To address this, he tried Copilot Workspace and asked it to add support for the LCK (Korea) league, which the bot didn’t previously cover. Copilot Workspace planned and implemented the necessary changes to add LCK support correctly on the first attempt.
Copilot Workspace successfully implemented a plan to add support for a new league (LCK) to the bot, making the correct code changes with impressive accuracy. When tasked with reducing code duplication, it prepared a reasonable plan and refactored the codebase, reducing it by 250 lines.
Although it made a mistake that caused some URLs to return 404 errors, Ashley was able to quickly fix the issue.
Overall, Copilot Workspace dramatically reduced the time required for these tasks, which would have taken hours to complete manually. He acknowledged that while it is prone to mistakes, engineers can efficiently fix them.
Ashley imagines a future where AI tools like Copilot Workspace significantly boost productivity, with engineers focusing on complex work while AI handles simpler, routine tasks after being reviewed and corrected by humans.
3) A Good AI Assistant for Programmers
A YouTuber Dev Leonardo also tested Copilot Workspace on one of his personal projects. He decided to use it to address an issue related to button functionality on his survey generator website.
He opened the Issues page on GitHub and added a comment providing context. Copilot Workspace analyzed the issue, including comments, to understand the current state and proposed changes.
After successfully identifying the requirements, Copilot Workspace generated an implementation plan. However, Dev noticed that the plan failed to specify the button’s intended action.

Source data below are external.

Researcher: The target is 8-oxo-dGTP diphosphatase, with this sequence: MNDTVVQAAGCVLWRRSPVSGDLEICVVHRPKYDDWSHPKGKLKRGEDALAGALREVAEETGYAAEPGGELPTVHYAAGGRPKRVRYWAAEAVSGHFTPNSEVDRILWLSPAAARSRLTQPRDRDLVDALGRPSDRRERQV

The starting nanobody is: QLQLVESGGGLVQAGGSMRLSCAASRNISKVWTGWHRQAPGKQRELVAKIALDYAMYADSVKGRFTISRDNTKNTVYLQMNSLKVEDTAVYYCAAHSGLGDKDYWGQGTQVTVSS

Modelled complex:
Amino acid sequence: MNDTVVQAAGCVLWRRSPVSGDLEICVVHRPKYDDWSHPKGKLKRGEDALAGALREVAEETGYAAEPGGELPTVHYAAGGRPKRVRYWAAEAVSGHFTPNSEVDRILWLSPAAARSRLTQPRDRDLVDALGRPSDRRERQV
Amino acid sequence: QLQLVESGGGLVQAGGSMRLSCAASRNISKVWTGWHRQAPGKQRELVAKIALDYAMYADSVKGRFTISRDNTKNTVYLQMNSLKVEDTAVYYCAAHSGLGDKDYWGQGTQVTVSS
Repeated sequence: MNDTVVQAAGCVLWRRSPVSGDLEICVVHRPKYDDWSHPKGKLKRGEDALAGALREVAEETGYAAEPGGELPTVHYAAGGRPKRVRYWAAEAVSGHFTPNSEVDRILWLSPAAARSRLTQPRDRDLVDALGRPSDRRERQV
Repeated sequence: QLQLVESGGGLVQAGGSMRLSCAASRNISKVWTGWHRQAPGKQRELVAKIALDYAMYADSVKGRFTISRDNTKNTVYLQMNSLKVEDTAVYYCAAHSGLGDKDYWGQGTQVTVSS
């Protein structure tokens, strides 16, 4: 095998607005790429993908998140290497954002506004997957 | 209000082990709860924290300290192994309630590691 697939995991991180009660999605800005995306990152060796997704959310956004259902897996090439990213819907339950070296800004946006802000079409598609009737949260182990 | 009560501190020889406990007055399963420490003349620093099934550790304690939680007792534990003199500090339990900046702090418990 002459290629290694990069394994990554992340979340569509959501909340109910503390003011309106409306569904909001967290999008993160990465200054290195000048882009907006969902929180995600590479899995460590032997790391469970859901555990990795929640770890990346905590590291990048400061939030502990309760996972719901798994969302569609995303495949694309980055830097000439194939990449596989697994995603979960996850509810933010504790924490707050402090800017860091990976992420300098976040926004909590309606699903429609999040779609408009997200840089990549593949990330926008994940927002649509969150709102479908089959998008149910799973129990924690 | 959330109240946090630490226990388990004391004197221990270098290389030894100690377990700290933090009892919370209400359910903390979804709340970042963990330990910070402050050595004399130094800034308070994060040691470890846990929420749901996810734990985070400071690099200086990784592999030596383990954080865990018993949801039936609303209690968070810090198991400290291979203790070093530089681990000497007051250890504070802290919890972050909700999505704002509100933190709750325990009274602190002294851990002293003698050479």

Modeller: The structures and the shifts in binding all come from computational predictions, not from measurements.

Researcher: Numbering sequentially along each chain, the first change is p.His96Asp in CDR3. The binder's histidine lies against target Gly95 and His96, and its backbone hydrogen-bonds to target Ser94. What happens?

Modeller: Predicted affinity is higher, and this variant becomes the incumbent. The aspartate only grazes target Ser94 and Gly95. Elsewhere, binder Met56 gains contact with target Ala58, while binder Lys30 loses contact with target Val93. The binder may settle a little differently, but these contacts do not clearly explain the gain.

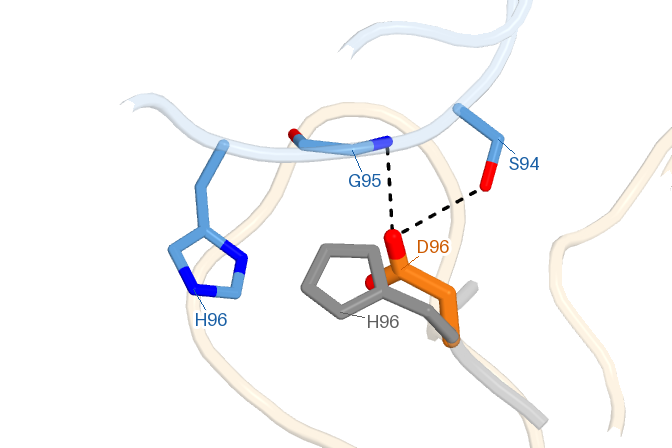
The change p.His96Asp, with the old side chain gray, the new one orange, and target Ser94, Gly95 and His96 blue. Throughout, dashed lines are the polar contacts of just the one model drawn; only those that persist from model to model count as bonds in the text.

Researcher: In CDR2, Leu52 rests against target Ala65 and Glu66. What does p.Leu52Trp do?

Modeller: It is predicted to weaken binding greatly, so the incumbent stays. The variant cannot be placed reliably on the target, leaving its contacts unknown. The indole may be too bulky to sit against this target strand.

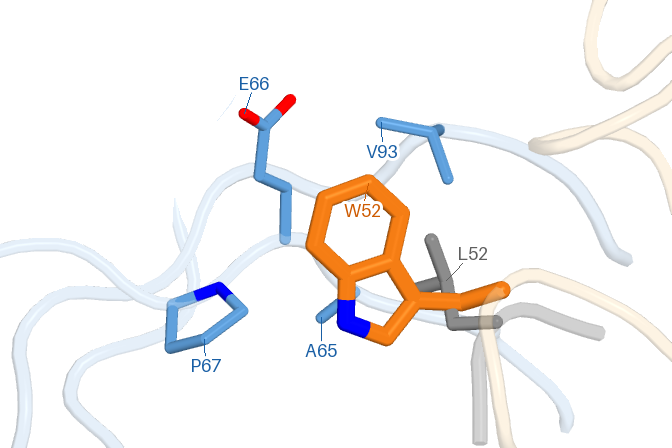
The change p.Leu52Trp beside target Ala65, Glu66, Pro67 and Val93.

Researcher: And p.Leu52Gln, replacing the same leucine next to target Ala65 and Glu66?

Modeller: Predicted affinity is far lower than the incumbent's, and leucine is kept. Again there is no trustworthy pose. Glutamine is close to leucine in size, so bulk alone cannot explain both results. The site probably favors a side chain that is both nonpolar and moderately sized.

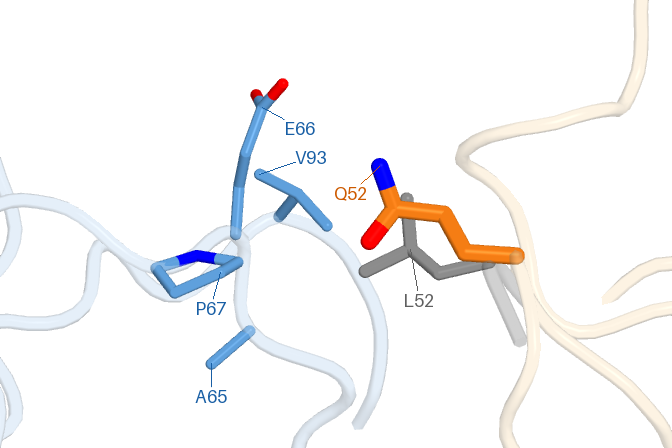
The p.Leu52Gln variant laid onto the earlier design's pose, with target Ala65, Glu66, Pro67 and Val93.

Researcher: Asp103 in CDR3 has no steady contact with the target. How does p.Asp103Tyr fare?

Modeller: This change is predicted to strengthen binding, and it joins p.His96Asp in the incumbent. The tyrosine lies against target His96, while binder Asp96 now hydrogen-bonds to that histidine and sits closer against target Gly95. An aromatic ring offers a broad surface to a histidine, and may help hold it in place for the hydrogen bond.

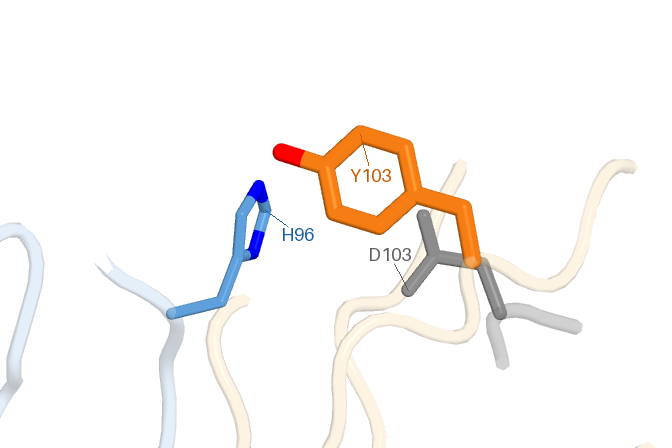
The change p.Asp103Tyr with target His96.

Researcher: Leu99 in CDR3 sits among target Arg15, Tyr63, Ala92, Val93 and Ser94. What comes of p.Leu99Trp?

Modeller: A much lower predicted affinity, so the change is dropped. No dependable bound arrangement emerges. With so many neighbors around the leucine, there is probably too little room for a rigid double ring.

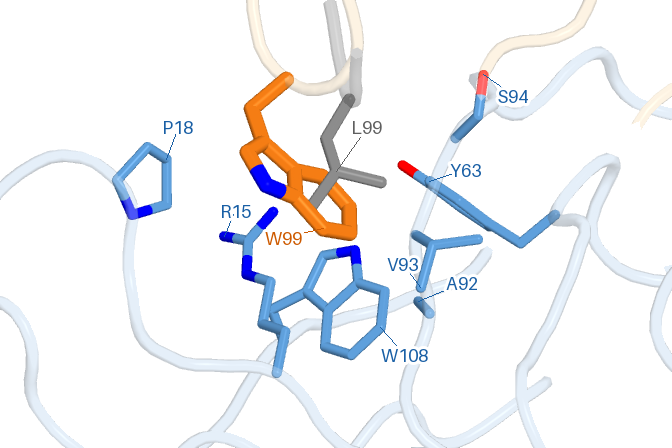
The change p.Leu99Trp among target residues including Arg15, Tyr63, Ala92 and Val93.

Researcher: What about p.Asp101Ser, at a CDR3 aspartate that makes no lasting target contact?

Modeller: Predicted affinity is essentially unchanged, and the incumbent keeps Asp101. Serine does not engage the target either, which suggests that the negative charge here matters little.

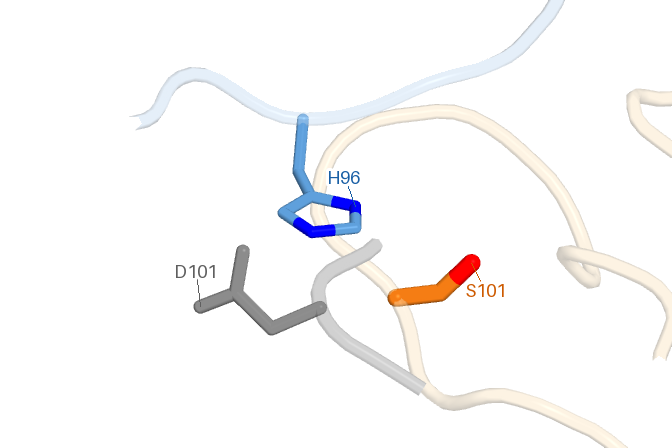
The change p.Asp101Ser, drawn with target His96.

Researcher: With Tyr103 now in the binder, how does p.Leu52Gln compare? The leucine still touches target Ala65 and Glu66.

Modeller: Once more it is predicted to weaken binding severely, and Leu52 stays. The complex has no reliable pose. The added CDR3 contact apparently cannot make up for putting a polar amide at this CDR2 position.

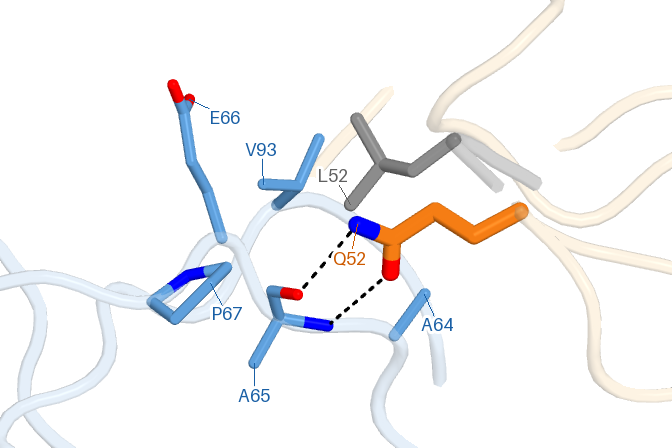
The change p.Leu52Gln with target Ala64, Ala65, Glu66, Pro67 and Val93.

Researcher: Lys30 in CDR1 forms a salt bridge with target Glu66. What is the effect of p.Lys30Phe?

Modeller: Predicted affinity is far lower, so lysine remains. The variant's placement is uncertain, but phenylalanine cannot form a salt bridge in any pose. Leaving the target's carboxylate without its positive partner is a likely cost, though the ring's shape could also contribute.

But Copilot Workspace allows you to edit the plan directly ensuring that the developer always has complete control. He added all the necessary details to the implementation plan.
With the revised plan, Copilot Workspace started the implementation process, making changes across relevant files. The user could preview the code changes line-by-line and compare the updated code side-by-side with the original version. The user decided to test the feature to verify the new implementation.
During testing, a minor styling issue with the button was identified, which the user promptly resolved. Copilot Workspace then automatically generated a descriptive pull request, including the issue number for easy reference during the review process.
The user acknowledged that while coding with an AI assistant is remarkable, Copilot Workspace felt like a peer programmer. The ability to edit and revise every step made a significant difference, fostering a collaborative and iterative process.
4) Provides 80% Code for Developers’ Team
Eddie Aftandilian, a researcher at GitHub Next, shared how his team utilized Copilot Workspace to generate their initial Terraform setup for managing Copilot Workspace infrastructure, despite the team lacking expertise in Terraform.
Impressively, Copilot Workspace accurately coded around 80% of the Terraform setup, providing a valuable starting point for the team when working with an unfamiliar technology.
Conclusion
These key insights shared by developers for GitHub’s Copilot Workspace reveal its impressive capabilities to simplify coding and enhance productivity. Even with its limitations, it represents a step towards a future where AI assists programmers in efficiently tackling basic tasks, thus allowing teams to focus on more complex challenges.